** Directions **
Reproduce only what lies between the first line of the material below and the line containing "A lone tyrosine", with both of those lines included and every line kept exact.
---
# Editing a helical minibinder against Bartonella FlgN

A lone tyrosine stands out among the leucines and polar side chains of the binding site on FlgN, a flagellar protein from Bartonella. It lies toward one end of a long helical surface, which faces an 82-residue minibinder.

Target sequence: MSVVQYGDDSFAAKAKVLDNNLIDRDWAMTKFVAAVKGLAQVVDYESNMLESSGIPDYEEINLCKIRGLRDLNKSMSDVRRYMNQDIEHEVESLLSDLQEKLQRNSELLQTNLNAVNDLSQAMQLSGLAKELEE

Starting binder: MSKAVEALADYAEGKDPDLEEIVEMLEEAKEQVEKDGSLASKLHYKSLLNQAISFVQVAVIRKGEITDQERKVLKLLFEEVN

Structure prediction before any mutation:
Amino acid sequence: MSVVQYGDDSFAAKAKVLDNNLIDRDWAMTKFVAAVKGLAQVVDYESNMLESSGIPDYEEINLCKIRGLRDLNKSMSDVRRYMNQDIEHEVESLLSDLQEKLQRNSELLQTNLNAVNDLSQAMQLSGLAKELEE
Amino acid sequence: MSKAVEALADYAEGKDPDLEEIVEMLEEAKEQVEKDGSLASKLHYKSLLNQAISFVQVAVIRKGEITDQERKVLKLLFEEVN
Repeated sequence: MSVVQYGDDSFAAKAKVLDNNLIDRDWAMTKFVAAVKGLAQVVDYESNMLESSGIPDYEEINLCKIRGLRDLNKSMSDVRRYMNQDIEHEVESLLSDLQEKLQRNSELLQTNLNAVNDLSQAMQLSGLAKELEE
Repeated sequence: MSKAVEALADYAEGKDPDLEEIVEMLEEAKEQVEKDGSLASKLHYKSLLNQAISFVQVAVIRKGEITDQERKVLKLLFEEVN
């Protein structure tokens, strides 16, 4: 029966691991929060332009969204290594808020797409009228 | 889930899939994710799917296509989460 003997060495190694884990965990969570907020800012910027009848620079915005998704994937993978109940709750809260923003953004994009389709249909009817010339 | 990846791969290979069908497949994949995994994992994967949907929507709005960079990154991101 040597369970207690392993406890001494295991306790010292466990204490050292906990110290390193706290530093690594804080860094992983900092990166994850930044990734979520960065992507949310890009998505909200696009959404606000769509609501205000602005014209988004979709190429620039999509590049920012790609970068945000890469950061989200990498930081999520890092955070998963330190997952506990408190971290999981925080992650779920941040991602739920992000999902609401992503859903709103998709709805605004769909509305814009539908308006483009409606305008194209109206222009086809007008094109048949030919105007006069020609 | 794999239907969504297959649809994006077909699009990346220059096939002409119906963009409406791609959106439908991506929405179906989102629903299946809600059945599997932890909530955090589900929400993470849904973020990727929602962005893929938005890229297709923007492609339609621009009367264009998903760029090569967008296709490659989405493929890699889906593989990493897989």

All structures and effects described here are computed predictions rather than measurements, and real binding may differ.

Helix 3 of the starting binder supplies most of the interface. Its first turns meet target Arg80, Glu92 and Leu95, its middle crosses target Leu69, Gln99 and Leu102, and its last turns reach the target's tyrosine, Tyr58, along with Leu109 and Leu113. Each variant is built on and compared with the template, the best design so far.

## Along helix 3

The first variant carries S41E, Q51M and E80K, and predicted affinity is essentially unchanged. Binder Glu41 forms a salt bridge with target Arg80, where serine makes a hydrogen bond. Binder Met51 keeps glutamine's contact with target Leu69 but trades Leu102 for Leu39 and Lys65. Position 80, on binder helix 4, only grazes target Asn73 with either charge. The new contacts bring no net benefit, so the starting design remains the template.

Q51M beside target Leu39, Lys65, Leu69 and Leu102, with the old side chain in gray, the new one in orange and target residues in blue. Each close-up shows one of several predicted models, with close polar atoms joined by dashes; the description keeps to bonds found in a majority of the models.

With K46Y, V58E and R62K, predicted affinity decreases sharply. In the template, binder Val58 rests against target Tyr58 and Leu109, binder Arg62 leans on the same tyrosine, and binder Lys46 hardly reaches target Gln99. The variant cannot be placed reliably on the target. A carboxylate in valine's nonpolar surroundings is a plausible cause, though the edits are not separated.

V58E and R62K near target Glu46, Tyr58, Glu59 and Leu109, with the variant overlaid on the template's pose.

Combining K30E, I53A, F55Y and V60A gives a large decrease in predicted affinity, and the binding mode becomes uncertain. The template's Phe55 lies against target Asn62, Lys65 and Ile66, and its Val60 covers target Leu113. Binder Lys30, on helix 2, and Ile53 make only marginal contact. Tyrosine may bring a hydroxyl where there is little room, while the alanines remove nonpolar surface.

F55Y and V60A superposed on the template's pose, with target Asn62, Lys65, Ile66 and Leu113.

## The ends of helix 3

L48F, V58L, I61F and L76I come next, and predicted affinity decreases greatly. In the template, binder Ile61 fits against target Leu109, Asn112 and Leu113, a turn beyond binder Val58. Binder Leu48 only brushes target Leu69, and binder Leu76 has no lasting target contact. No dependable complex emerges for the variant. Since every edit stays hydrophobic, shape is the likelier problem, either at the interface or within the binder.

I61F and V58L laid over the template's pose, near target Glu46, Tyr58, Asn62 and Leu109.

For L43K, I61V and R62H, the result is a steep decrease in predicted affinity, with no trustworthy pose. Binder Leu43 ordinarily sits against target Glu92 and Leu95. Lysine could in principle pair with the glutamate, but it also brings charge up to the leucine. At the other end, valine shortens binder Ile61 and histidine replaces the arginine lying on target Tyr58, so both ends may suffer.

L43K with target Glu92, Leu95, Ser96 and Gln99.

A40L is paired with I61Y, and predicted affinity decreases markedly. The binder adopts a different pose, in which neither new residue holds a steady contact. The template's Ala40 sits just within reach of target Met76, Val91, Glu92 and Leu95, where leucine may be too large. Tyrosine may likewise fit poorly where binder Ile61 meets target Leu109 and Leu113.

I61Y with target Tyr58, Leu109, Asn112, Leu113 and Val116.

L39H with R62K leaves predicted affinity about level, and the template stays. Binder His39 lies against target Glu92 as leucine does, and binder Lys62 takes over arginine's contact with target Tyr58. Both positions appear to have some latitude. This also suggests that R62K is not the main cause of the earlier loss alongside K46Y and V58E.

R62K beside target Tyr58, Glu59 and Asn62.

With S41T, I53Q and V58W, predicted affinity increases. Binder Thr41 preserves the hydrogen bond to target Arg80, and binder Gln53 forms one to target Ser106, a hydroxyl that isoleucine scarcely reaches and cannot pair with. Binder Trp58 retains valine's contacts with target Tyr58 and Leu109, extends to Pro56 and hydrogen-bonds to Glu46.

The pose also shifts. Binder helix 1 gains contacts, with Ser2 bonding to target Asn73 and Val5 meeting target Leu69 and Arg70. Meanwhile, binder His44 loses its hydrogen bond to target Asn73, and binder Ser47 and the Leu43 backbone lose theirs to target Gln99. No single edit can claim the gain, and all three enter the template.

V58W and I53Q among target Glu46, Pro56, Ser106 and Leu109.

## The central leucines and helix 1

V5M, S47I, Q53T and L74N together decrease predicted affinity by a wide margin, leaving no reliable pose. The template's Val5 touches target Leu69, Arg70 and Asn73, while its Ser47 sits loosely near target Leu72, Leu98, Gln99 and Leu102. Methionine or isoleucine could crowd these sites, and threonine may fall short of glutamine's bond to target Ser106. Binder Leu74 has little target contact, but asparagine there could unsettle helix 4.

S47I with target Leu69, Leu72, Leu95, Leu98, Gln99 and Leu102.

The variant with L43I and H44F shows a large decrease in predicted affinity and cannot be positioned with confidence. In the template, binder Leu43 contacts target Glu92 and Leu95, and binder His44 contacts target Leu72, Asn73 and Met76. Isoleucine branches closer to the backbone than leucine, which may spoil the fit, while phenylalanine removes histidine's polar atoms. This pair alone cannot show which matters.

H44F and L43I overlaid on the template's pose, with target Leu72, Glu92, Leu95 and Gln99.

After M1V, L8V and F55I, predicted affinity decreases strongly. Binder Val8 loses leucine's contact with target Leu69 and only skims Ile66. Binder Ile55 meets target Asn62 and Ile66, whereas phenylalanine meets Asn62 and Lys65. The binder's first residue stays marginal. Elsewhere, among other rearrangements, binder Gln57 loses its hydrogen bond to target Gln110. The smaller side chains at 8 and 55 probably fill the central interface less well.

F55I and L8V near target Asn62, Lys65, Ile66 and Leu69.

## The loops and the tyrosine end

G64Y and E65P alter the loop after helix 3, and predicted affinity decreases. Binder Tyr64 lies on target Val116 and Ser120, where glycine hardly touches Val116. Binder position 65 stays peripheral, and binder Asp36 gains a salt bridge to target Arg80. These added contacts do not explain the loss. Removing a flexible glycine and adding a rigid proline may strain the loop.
---
** Finished exercise **
# Editing a helical minibinder against Bartonella FlgN

A lone tyrosine stands out among the leucines and polar side chains of the binding site on FlgN, a flagellar protein from Bartonella. It lies toward one end of a long helical surface, which faces an 82-residue minibinder.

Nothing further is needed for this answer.